WHAT THE TASK REQUIRES: Could the records below please be retyped exactly, with their pictures left out?

"""

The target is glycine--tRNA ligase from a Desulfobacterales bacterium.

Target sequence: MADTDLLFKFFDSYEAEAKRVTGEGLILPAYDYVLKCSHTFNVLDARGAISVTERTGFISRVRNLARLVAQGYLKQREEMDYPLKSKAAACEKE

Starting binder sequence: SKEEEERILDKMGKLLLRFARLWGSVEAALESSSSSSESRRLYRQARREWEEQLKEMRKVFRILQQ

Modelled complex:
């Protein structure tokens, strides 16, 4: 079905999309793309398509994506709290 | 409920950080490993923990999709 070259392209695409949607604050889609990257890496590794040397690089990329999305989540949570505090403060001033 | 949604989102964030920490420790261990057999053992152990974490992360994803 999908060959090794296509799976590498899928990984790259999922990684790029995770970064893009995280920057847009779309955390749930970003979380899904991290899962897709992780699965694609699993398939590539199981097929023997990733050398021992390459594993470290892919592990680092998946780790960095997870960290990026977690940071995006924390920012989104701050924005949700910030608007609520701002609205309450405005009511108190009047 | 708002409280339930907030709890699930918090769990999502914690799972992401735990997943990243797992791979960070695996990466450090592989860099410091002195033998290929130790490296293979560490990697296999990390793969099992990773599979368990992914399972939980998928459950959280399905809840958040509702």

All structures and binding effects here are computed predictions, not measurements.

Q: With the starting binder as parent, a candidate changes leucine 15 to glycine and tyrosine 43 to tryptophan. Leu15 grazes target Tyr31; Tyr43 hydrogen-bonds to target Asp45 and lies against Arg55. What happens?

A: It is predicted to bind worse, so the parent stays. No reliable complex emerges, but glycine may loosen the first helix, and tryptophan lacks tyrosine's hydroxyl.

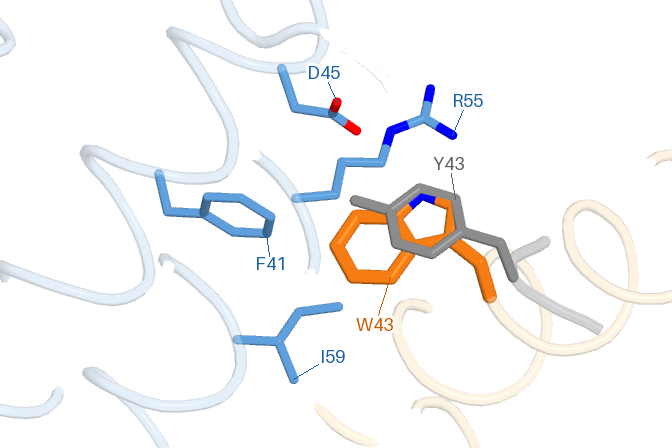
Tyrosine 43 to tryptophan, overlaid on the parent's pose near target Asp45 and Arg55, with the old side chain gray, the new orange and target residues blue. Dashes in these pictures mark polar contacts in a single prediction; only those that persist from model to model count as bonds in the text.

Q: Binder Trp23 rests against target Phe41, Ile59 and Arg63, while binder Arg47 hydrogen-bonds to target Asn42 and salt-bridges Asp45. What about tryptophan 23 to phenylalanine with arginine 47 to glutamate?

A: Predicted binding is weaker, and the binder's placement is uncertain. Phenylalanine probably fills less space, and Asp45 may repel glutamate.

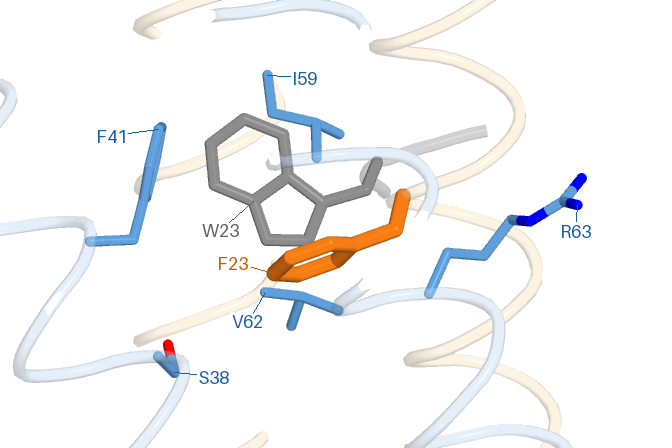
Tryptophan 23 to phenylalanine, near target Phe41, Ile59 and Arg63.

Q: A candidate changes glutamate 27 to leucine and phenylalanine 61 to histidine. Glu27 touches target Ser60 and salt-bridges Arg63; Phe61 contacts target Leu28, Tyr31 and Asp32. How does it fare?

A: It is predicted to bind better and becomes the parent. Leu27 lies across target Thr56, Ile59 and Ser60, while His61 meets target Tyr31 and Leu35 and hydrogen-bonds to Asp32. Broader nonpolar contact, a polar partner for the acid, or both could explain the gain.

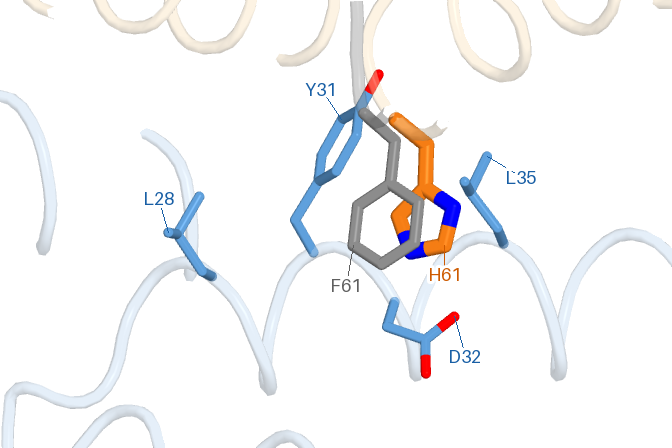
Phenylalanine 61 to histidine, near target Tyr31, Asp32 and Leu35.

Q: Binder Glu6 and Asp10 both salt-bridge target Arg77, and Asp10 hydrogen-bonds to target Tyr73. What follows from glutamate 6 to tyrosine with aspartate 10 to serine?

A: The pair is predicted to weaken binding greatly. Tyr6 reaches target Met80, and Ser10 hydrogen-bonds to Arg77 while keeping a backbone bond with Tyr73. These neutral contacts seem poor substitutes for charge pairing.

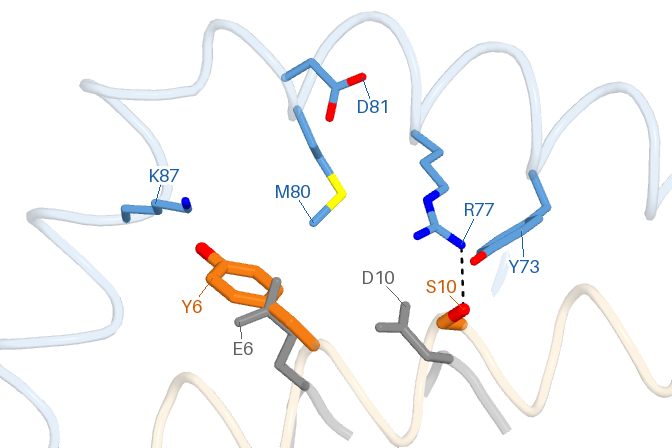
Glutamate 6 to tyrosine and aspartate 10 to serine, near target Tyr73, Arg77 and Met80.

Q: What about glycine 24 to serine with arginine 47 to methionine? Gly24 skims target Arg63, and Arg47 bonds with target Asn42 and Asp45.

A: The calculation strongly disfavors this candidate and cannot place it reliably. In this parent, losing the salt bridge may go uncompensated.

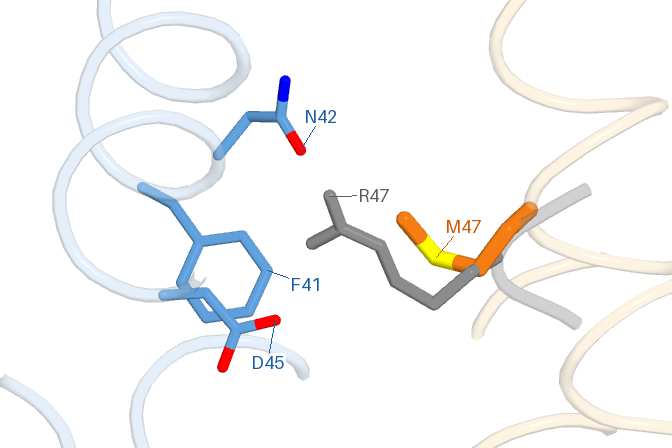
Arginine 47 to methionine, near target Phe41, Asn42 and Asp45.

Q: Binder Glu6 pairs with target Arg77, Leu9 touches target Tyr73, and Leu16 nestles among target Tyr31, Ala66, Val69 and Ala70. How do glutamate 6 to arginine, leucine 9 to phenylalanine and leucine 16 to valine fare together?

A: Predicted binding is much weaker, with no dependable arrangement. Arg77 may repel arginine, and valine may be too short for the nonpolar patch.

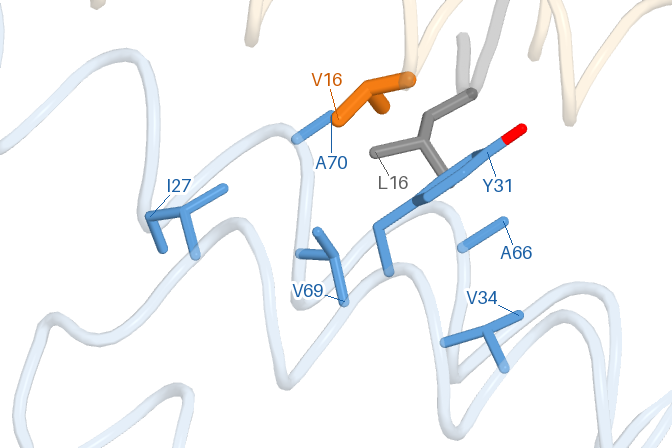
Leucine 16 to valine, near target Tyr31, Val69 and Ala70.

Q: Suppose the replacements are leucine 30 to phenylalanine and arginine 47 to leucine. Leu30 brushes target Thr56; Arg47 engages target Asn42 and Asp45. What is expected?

"""

RESULT FOR THIS TASK:
The target is glycine--tRNA ligase from a Desulfobacterales bacterium.

Target sequence: MADTDLLFKFFDSYEAEAKRVTGEGLILPAYDYVLKCSHTFNVLDARGAISVTERTGFISRVRNLARLVAQGYLKQREEMDYPLKSKAAACEKE

Starting binder sequence: SKEEEERILDKMGKLLLRFARLWGSVEAALESSSSSSESRRLYRQARREWEEQLKEMRKVFRILQQ

Modelled complex:
């Protein structure tokens, strides 16, 4: 079905999309793309398509994506709290 | 409920950080490993923990999709 070259392209695409949607604050889609990257890496590794040397690089990329999305989540949570505090403060001033 | 949604989102964030920490420790261990057999053992152990974490992360994803 999908060959090794296509799976590498899928990984790259999922990684790029995770970064893009995280920057847009779309955390749930970003979380899904991290899962897709992780699965694609699993398939590539199981097929023997990733050398021992390459594993470290892919592990680092998946780790960095997870960290990026977690940071995006924390920012989104701050924005949700910030608007609520701002609205309450405005009511108190009047 | 708002409280339930907030709890699930918090769990999502914690799972992401735990997943990243797992791979960070695996990466450090592989860099410091002195033998290929130790490296293979560490990697296999990390793969099992990773599979368990992914399972939980998928459950959280399905809840958040509702």

All structures and binding effects here are computed predictions, not measurements.

Q: With the starting binder as parent, a candidate changes leucine 15 to glycine and tyrosine 43 to tryptophan. Leu15 grazes target Tyr31; Tyr43 hydrogen-bonds to target Asp45 and lies against Arg55. What happens?

A: It is predicted to bind worse, so the parent stays. No reliable complex emerges, but glycine may loosen the first helix, and tryptophan lacks tyrosine's hydroxyl.

Tyrosine 43 to tryptophan, overlaid on the parent's pose near target Asp45 and Arg55, with the old side chain gray, the new orange and target residues blue. Dashes in these pictures mark polar contacts in a single prediction; only those that persist from model to model count as bonds in the text.

Q: Binder Trp23 rests against target Phe41, Ile59 and Arg63, while binder Arg47 hydrogen-bonds to target Asn42 and salt-bridges Asp45. What about tryptophan 23 to phenylalanine with arginine 47 to glutamate?

A: Predicted binding is weaker, and the binder's placement is uncertain. Phenylalanine probably fills less space, and Asp45 may repel glutamate.

Tryptophan 23 to phenylalanine, near target Phe41, Ile59 and Arg63.

Q: A candidate changes glutamate 27 to leucine and phenylalanine 61 to histidine. Glu27 touches target Ser60 and salt-bridges Arg63; Phe61 contacts target Leu28, Tyr31 and Asp32. How does it fare?

A: It is predicted to bind better and becomes the parent. Leu27 lies across target Thr56, Ile59 and Ser60, while His61 meets target Tyr31 and Leu35 and hydrogen-bonds to Asp32. Broader nonpolar contact, a polar partner for the acid, or both could explain the gain.

Phenylalanine 61 to histidine, near target Tyr31, Asp32 and Leu35.

Q: Binder Glu6 and Asp10 both salt-bridge target Arg77, and Asp10 hydrogen-bonds to target Tyr73. What follows from glutamate 6 to tyrosine with aspartate 10 to serine?

A: The pair is predicted to weaken binding greatly. Tyr6 reaches target Met80, and Ser10 hydrogen-bonds to Arg77 while keeping a backbone bond with Tyr73. These neutral contacts seem poor substitutes for charge pairing.

Glutamate 6 to tyrosine and aspartate 10 to serine, near target Tyr73, Arg77 and Met80.

Q: What about glycine 24 to serine with arginine 47 to methionine? Gly24 skims target Arg63, and Arg47 bonds with target Asn42 and Asp45.

A: The calculation strongly disfavors this candidate and cannot place it reliably. In this parent, losing the salt bridge may go uncompensated.

Arginine 47 to methionine, near target Phe41, Asn42 and Asp45.

Q: Binder Glu6 pairs with target Arg77, Leu9 touches target Tyr73, and Leu16 nestles among target Tyr31, Ala66, Val69 and Ala70. How do glutamate 6 to arginine, leucine 9 to phenylalanine and leucine 16 to valine fare together?

A: Predicted binding is much weaker, with no dependable arrangement. Arg77 may repel arginine, and valine may be too short for the nonpolar patch.

Leucine 16 to valine, near target Tyr31, Val69 and Ala70.

Q: Suppose the replacements are leucine 30 to phenylalanine and arginine 47 to leucine. Leu30 brushes target Thr56; Arg47 engages target Asn42 and Asp45. What is expected?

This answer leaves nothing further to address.